Sunday, September 4, 2011

It's a Girl!

As much as it used to irk me to have people mistake Mackenzie for a boy, I can actually understand the mix up.  It was an honest mistake.  She had no hair and I wasn't one for dressing her in head-to-toe pink with burgeoning floral head bands and poofy hair ribbons.  I would get annoyed when people asked how old my son was or when they told me I had such a cute little boy, but it was partly my own fault.  

Once Mackenzie turned nine months old, she sprouted some locks and started to look more like a little girl.  I realized that I needed to start dressing her for the part.  And while I still shunned anything that was over-the-top, girly-girl, ruffles and lace, I managed to make her look more like a lady and less like a lad.  Still, people would mistake her for a boy constantly.  I don't know who in their right mind would put a pink dress and matching leggings on their son, but lo and behold someone actually called Mackenzie "he" when she was decked out in this outfit:
I was horrified.  But I shook it off.  It was an old woman who commented, "He looks cold."  Maybe she wasn't wearing her glasses.  Maybe she was a little confused.  I couldn't get mad at a nice old lady trying to butt into my business by telling me my kid was cold offer some friendly advice.
Fast forward six months to present day, when Mackenzie -- as far as I'm concerned -- has never looked more like a girl.  I don't think there should be any confusion now, with her curly hair and her feminine face.  But there are still some genuine idiots out there who think she's a boy, and some of those people really take the cake for being rude, insensitive, and downright dumb.
Case in point: The other day we stopped at a coffee kiosk to grab a bottle of water before a doctor's appointment.  The girl behind the register was young, so there's no way I'm giving her a pass for being out of touch or senile.  As I handed her a five dollar bill and waited for change she asked me to turn my "boy" around so she could see him.  
(First and foremost, why are you demanding to see my child?

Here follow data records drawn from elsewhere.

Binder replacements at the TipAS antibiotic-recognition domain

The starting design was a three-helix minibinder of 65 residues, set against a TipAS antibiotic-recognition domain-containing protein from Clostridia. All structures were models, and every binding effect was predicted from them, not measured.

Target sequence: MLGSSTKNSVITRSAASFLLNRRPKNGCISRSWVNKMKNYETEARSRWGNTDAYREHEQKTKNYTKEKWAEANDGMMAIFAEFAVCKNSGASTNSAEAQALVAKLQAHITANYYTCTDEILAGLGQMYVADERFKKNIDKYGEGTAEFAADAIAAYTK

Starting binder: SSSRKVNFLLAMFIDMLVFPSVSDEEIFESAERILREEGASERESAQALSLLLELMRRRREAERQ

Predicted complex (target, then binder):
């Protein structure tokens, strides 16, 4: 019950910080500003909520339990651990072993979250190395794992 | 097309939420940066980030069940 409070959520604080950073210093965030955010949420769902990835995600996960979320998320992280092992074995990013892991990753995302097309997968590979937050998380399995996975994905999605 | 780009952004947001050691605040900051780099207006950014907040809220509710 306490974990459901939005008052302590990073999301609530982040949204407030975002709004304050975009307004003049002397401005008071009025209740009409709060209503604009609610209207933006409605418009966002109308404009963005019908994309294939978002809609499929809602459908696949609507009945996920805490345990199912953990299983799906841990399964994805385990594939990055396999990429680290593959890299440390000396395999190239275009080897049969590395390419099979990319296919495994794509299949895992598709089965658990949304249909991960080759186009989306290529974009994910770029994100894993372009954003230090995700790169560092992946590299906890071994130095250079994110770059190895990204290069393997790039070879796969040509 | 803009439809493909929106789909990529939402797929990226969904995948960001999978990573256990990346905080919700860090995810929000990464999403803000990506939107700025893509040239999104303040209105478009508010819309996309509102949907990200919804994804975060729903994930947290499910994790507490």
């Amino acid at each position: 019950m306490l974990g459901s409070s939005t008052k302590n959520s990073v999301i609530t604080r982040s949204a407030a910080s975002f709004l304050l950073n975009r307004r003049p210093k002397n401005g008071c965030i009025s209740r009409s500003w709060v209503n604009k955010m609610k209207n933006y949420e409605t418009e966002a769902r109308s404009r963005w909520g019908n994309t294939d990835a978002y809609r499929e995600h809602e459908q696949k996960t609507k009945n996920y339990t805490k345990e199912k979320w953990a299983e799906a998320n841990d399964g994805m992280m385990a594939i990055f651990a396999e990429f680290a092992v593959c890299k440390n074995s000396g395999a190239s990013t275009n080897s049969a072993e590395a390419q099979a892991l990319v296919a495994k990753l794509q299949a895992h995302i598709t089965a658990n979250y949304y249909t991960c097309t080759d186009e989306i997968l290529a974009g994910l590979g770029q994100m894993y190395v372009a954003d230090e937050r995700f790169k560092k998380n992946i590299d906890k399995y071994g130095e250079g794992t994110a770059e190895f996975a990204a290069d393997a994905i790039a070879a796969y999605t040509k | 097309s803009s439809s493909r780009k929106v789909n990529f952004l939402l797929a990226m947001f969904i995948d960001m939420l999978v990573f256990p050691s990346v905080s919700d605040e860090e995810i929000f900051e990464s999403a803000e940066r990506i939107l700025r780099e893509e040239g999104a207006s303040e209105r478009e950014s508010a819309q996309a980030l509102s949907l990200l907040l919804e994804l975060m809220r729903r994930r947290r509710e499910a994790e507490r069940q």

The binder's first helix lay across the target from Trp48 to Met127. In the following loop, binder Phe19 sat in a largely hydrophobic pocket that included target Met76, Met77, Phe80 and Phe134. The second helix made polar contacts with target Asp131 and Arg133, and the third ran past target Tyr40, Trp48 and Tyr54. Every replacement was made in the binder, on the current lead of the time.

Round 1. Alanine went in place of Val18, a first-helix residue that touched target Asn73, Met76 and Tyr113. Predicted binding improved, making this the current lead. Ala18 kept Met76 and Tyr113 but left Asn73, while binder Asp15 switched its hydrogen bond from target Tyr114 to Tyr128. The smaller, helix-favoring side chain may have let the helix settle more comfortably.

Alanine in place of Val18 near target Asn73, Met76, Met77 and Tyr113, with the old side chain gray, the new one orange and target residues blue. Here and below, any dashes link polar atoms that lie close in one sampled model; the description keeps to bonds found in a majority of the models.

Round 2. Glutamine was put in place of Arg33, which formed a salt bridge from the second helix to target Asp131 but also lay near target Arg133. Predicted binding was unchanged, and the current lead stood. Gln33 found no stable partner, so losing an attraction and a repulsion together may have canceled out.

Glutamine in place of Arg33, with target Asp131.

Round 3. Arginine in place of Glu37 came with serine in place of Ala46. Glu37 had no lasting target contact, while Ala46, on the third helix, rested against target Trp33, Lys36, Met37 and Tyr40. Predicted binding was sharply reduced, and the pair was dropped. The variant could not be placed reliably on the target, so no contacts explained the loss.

You're weird for that alone.) 
I complied, God knows why.  I maneuvered the stroller in the direction of the cashier, politely telling her that my daughter was in there.  "No, that's a boy," she responded.  I laughed (not a Ha Ha laugh, more like a Shut The Fuck Up laugh) and corrected her again.  But she proceeded to argue with me.  "You're lying," she said.  "That's not a girl."
LYING???? Are you kidding me??? By now there was steam coming out of my ears and it took everything I had not to lunge over the counter and go all "Jersey Shore" on this bitch.  I inhaled deeply and proceeded in a calm and even tone, "I'm not lying.  That is my daughter and she is a girl."  
She looked me squarely in the eye and shrugged, "I say that's a boy." 
She chuckled, handed me my change, and gave Mackenzie a goodbye wave.
I was completely dumbfounded.  I actually froze for several seconds before I was able to push the stroller away and head toward the elevator.  I was so taken aback by what had happened that I actually got completely disoriented and ended up wandering into a supply closet.  When I finally found my bearings I was still so upset I almost turned around so I could confront the cashier.  But what was the point.  She was clearly a dumbass and anything I said or did wouldn't change her mind or her demeanor.  
I regained my composure and went upstairs for my appointment.  Less than a minute after I entered the office an older gentleman complimented me on my adorable son.  I nearly burst into tears.  "What is wrong with people," I thought.  I could barely muster any strength to flash the guy a polite smile.  After all, he was being nice.  Just stupid.  Stupid nice.  
C'mon.  I think most people would agree that my girl looks like a girl.  I may not dress her like she's Alice in Wonderland, but it's not like she's walking around looking like Oliver Twist.  
For the record, Mackenzie was wearing this at the time of the dreaded incident: 
I'm not sure who's putting their little boy in floral print bloomers these days, but more power to them.  


  1. I walked into the MAC store one day and the girl behind the counter said, "Oh you have twins?!" "Yes," I said, "Identical boys." And then she asks, "Are you sure? One looks older than the other." And I say, trying to hide my 'are you dumb as shit' expression, "Um ,older by 60 seconds. Im sure theyre twins. I cooked them and birthed them." And for the record I get "Your girls are so pretty" all the time. I just tell myself it's their white blond hair and bright blue eyes. But come and brown dump truck shirts on a girl usually holding a dinosaur and football?!?!

  2. All three of my boys were born with a FULL head of dark hair. They couldn't look more like boys from birth, and I constantly get the girl comment. I think people just don't pay attention. Though I have to say, having a dumb chic argue with you about the gender of your child just might take the cake. Man, people are crazy!!!